Our findings suggest that protection induced by L. tropica may be due to suppression of DTH response. In agreement with our findings, the presence of specific suppressor T cells for DTH has already been reported in L. major-infected BALB/c mice (Howard et al., 1980; Dhaliwal et al., 1985). Potential role of L. tropica infection in suppression or regulation of Th2 response in BALB/c mice needs more experiments and is under investigation in our laboratory.
Most cases of normal cutaneous leishmaniasis consist of self-healing skin lesions that are associated with strong specific DTH. However, the skin-test reactivity is absent in non-healing diffuse cutaneous leishmaniasis. On the contrary, DTH is exaggerated in an allergic non-healing form of cutaneous leishmaniasis, lupoid leishmaniasis or leishmania recidivance (De Rossell et al., 1987). Exaggerated DTH is also seen in some forms of american cutaneous leishmaniasis, which produce mucosal lesions (Convit et al., 1993).
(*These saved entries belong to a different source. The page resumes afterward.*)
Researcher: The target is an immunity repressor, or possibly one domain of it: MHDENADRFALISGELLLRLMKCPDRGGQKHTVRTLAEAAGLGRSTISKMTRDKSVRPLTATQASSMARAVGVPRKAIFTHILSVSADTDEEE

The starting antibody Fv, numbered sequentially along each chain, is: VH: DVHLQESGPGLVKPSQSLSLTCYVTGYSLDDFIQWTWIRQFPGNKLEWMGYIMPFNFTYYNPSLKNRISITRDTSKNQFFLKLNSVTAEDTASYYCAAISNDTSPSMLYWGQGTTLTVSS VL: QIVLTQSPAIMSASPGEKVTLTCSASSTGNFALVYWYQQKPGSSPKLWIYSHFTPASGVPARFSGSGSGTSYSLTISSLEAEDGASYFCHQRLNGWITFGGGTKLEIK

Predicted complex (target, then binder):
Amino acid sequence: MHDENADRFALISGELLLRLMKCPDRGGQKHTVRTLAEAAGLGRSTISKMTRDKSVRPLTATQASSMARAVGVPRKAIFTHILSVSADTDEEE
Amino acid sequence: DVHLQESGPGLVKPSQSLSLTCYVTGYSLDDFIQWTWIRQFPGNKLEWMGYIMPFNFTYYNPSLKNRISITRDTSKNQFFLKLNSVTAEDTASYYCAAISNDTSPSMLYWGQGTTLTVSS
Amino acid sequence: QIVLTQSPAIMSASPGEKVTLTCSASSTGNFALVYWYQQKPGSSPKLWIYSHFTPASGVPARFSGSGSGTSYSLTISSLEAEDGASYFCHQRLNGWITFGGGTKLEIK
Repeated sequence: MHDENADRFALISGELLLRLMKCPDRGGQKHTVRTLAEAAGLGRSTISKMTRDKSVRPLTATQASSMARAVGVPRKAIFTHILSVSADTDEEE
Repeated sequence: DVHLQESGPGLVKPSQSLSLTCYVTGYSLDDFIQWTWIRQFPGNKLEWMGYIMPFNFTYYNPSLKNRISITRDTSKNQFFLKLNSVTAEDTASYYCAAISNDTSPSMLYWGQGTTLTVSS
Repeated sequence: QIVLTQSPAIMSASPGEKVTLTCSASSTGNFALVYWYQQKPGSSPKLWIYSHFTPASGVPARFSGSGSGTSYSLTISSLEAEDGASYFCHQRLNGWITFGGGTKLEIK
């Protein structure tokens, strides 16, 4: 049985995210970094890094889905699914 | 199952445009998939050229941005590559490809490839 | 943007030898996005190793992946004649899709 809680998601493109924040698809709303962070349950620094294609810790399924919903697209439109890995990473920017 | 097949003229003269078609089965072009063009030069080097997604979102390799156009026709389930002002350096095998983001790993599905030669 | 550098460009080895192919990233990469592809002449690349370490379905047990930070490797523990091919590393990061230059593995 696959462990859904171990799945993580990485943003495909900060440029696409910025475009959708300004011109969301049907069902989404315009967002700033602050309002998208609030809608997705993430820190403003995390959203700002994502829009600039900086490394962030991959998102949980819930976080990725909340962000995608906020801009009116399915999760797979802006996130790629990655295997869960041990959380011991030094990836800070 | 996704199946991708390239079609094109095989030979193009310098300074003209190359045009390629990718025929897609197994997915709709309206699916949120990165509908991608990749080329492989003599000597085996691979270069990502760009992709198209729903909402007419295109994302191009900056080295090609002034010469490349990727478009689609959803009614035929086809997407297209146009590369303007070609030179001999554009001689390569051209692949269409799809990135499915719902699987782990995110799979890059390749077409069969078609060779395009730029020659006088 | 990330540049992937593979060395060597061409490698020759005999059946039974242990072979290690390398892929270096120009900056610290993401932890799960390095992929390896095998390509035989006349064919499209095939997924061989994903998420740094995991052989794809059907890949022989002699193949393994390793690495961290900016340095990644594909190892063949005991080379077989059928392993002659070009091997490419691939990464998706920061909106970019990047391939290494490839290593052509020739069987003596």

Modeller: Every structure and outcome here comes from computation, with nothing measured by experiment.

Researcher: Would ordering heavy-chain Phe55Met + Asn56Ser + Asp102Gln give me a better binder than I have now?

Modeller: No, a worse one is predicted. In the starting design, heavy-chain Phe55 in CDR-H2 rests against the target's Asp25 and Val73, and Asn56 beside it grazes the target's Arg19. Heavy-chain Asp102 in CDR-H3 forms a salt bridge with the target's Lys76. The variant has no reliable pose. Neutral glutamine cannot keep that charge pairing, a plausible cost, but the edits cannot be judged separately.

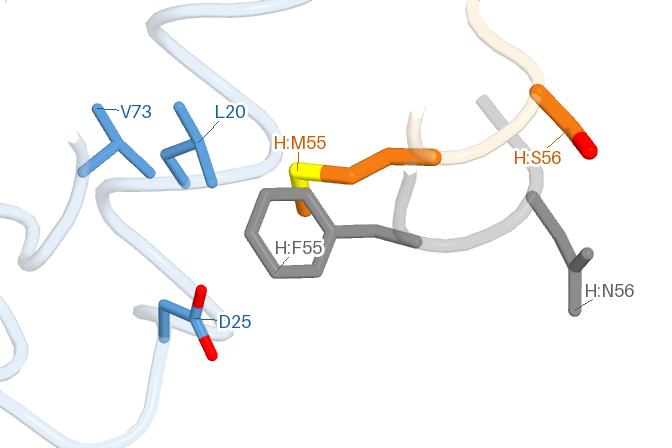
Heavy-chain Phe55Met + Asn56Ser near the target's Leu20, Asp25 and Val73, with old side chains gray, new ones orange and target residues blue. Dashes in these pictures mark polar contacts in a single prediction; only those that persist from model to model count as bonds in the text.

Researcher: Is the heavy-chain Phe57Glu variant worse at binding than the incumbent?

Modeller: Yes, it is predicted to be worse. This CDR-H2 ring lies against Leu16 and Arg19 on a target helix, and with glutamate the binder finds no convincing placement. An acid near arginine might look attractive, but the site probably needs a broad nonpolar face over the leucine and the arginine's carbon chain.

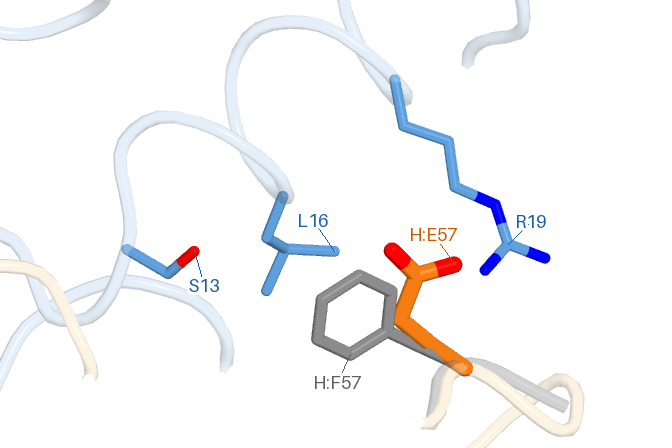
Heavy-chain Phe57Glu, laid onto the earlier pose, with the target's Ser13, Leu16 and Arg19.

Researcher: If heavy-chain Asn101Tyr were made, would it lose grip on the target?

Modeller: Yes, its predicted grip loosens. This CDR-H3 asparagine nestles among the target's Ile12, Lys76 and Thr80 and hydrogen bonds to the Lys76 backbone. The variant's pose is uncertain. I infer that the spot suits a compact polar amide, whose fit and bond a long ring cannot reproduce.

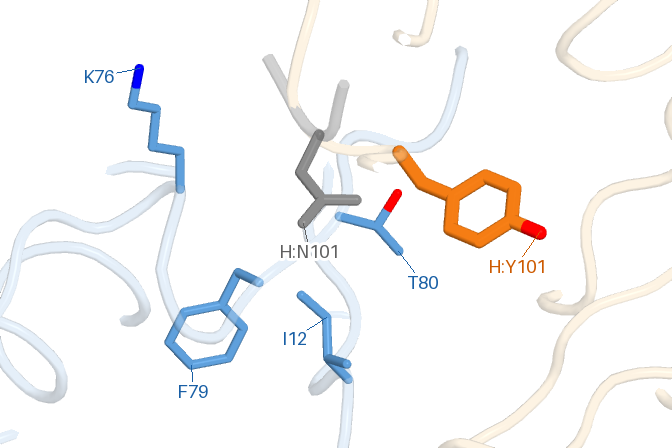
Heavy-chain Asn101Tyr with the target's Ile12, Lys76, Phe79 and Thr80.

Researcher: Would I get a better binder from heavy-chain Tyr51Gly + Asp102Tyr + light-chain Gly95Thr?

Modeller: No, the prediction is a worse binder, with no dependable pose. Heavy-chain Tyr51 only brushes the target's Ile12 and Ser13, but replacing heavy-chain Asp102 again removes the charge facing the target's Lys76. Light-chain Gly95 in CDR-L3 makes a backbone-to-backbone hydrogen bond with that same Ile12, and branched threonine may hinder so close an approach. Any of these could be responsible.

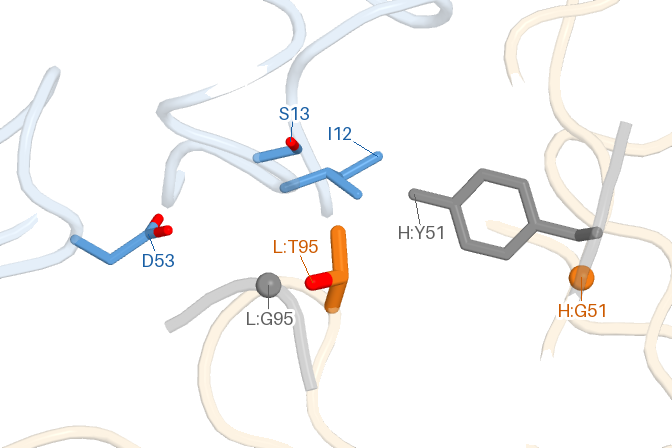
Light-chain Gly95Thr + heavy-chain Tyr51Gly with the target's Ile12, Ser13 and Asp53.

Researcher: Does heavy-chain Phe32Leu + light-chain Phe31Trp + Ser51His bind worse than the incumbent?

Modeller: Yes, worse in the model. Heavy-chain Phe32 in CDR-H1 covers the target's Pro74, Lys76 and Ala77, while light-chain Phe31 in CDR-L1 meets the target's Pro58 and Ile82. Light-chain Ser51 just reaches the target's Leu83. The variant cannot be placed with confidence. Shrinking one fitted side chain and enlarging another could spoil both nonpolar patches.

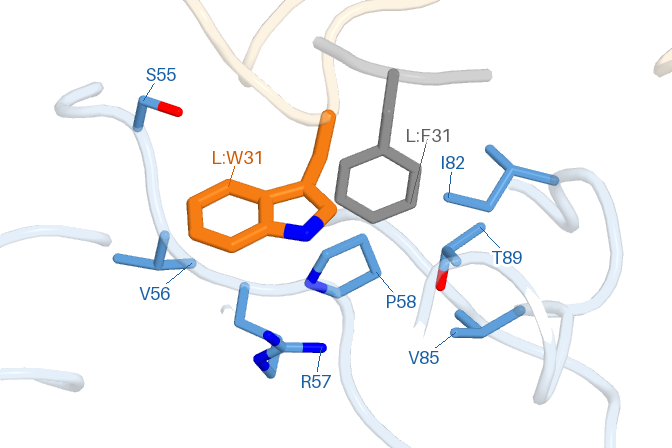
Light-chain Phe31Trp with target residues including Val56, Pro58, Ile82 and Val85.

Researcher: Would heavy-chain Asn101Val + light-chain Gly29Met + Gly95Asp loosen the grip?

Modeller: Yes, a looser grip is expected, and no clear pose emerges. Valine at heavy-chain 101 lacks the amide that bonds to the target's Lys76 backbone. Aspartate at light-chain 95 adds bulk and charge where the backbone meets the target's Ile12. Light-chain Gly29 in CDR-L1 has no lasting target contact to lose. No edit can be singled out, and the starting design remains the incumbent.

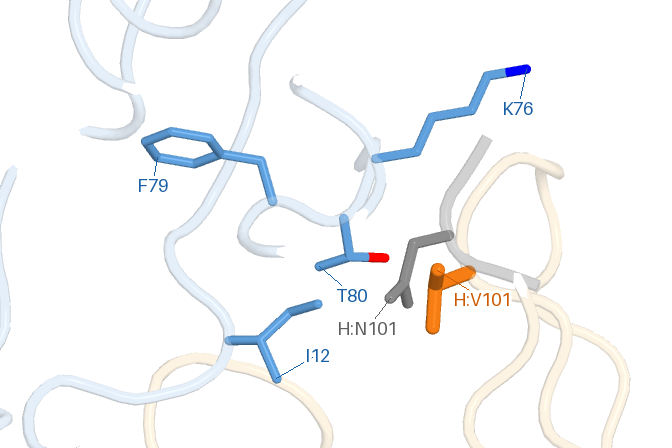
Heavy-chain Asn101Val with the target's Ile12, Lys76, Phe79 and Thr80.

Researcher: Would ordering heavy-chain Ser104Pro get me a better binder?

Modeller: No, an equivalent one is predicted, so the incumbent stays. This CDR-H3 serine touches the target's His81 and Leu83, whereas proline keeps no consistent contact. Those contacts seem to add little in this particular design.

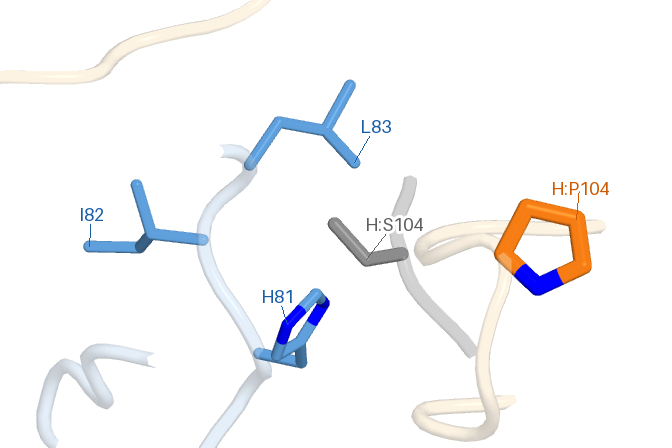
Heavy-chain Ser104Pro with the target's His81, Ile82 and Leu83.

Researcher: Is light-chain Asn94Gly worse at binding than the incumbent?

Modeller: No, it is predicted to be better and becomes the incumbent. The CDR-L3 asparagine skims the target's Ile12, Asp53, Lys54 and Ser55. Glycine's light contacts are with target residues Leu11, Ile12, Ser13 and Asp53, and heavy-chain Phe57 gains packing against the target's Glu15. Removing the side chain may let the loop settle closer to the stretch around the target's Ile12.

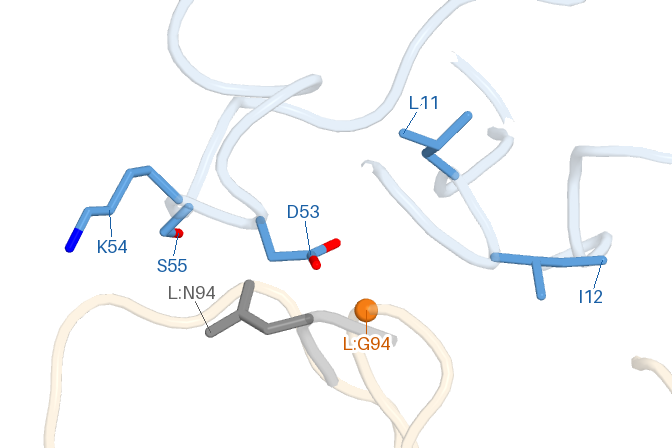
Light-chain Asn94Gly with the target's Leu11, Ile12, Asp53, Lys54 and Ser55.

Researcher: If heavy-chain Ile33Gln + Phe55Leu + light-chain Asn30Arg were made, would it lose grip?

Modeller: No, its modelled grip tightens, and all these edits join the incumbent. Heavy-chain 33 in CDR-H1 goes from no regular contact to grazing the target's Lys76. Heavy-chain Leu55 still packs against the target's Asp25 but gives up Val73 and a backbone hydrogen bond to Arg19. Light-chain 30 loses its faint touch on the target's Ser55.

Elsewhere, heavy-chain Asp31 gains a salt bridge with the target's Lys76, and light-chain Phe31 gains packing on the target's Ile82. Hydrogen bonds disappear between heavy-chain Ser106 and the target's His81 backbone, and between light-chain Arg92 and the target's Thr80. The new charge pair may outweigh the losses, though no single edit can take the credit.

Presence of high early DTH response in L. major infected BALB/c mice and exacerbated DTH response in human lupoid leishmaniasis suggest that these 2 non-healing leishmaniasis types may have common immunologic basis. So, immunologic mechanisms responsible for suppression of DTH response in BALB/c mice may have relevance for study of DTH-positive non-healing cases of human leishmaniasis.
In summary, our data shows that L. tropica infection in BALB/c mice is associated with low DTH response. The relevancy of this low DTH response to the protective immunity in this murine model needs more study.